Data excerpts:
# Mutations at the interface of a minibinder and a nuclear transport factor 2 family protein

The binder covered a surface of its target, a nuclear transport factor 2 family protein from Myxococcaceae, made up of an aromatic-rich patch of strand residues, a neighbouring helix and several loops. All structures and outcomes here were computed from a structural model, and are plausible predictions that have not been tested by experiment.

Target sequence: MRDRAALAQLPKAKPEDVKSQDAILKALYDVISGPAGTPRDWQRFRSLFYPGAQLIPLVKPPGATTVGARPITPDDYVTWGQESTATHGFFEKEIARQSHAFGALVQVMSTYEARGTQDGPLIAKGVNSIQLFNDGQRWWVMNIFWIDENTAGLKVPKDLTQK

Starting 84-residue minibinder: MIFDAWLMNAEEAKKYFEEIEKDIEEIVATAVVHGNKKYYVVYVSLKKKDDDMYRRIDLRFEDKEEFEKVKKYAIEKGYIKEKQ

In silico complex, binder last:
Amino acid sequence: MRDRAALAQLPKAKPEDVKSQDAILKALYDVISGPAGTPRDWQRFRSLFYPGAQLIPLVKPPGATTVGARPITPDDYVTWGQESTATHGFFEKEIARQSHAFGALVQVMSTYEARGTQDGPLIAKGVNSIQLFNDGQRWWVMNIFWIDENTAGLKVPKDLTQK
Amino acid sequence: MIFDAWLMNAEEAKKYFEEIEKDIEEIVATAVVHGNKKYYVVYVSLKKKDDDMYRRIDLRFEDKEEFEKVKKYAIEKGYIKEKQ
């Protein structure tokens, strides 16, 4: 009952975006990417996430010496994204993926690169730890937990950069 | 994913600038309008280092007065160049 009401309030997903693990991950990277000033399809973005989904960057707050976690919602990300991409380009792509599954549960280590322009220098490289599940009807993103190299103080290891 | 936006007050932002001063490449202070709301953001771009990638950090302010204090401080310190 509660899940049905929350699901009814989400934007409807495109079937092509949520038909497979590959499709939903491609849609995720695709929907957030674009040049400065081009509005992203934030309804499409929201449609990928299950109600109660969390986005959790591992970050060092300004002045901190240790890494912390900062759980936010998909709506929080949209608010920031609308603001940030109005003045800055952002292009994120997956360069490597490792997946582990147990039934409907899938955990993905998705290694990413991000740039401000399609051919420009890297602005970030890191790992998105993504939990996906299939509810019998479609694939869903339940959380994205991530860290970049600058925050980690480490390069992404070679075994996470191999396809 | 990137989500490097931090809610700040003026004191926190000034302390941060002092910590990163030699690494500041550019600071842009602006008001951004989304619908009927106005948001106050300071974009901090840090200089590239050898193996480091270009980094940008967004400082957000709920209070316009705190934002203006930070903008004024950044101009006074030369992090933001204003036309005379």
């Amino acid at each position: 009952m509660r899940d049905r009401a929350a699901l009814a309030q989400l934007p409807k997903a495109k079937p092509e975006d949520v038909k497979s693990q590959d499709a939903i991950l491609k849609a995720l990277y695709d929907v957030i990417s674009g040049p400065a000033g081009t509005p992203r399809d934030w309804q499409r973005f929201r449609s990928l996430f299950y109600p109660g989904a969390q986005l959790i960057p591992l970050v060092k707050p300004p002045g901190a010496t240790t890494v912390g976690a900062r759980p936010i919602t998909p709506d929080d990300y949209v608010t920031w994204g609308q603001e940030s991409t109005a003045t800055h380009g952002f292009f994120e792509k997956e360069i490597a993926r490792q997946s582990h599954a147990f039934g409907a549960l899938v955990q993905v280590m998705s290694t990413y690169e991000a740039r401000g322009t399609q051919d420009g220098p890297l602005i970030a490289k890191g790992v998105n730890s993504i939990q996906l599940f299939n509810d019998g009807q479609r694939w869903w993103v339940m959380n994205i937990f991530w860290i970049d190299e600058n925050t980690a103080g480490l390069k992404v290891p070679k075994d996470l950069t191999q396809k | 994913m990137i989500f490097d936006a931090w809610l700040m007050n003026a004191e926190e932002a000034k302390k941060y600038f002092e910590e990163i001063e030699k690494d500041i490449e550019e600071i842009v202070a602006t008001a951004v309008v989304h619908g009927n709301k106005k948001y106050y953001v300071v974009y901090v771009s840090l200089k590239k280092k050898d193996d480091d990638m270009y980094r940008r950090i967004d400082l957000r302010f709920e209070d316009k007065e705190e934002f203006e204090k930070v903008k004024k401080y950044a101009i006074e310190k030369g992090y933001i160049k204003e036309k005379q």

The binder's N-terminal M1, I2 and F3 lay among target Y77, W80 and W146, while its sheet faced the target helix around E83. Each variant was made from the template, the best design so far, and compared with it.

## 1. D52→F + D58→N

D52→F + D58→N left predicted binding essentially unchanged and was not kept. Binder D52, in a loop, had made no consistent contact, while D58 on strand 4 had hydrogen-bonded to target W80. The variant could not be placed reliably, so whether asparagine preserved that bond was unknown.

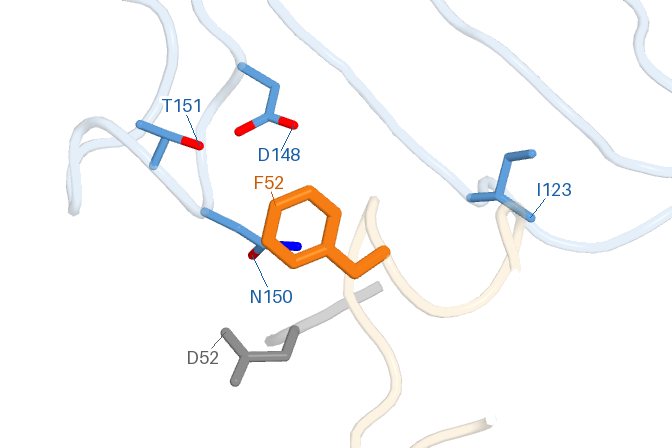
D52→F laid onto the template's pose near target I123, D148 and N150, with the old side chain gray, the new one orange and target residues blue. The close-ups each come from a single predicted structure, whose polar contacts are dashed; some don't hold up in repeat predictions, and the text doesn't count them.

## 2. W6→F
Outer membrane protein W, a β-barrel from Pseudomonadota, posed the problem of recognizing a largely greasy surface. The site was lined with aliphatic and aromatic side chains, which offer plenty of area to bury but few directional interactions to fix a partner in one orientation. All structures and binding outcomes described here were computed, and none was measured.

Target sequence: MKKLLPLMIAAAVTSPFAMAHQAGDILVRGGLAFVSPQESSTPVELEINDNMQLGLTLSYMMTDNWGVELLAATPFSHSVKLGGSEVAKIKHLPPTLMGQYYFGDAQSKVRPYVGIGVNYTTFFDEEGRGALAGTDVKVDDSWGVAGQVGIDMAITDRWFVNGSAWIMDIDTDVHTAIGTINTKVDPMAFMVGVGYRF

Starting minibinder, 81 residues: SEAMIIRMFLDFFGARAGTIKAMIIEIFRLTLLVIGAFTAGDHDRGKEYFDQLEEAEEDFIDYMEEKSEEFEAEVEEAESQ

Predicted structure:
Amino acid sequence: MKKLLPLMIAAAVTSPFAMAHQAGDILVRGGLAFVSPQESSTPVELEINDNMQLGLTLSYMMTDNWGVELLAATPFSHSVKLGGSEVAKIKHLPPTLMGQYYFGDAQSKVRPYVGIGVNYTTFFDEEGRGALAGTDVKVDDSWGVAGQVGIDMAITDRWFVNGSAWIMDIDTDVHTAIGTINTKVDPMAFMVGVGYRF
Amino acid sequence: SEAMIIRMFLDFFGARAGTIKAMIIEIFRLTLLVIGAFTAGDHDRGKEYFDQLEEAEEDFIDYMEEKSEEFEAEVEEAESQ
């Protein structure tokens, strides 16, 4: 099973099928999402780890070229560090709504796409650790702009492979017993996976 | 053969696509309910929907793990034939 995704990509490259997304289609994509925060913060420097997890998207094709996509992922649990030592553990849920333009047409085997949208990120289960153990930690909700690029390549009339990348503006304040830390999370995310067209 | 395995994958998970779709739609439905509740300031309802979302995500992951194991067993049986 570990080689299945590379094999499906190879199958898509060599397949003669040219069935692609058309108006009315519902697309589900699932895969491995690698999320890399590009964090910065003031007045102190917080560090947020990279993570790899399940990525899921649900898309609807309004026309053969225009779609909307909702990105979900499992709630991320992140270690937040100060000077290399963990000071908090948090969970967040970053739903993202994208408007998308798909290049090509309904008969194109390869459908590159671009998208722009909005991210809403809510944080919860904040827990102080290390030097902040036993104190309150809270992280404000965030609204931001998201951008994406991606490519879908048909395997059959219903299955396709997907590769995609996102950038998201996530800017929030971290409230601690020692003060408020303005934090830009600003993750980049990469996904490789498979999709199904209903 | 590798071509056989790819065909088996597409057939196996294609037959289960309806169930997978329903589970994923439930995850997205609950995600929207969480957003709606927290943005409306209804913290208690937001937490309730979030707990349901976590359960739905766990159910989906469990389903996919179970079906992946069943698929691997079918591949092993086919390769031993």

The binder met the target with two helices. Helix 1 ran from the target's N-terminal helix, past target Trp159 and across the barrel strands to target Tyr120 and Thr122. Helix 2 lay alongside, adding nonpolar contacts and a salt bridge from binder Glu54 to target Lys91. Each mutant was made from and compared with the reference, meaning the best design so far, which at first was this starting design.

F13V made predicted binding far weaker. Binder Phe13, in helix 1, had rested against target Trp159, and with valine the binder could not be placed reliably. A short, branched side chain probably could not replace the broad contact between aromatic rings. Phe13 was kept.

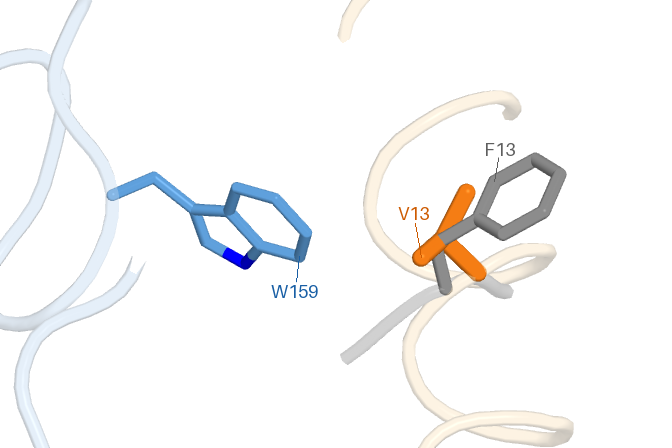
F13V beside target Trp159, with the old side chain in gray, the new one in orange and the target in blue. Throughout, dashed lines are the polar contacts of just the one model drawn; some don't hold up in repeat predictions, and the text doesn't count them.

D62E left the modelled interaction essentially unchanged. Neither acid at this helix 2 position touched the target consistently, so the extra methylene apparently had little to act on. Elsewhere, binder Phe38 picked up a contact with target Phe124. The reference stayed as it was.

◆ **DESCRIPTION OF THE TASK**
Return, in full, every line of these entries that holds "doesn".

◆ **RESPONSE BOX**
D52→F laid onto the template's pose near target I123, D148 and N150, with the old side chain gray, the new one orange and target residues blue. The close-ups each come from a single predicted structure, whose polar contacts are dashed; some don't hold up in repeat predictions, and the text doesn't count them.
F13V beside target Trp159, with the old side chain in gray, the new one in orange and the target in blue. Throughout, dashed lines are the polar contacts of just the one model drawn; some don't hold up in repeat predictions, and the text doesn't count them.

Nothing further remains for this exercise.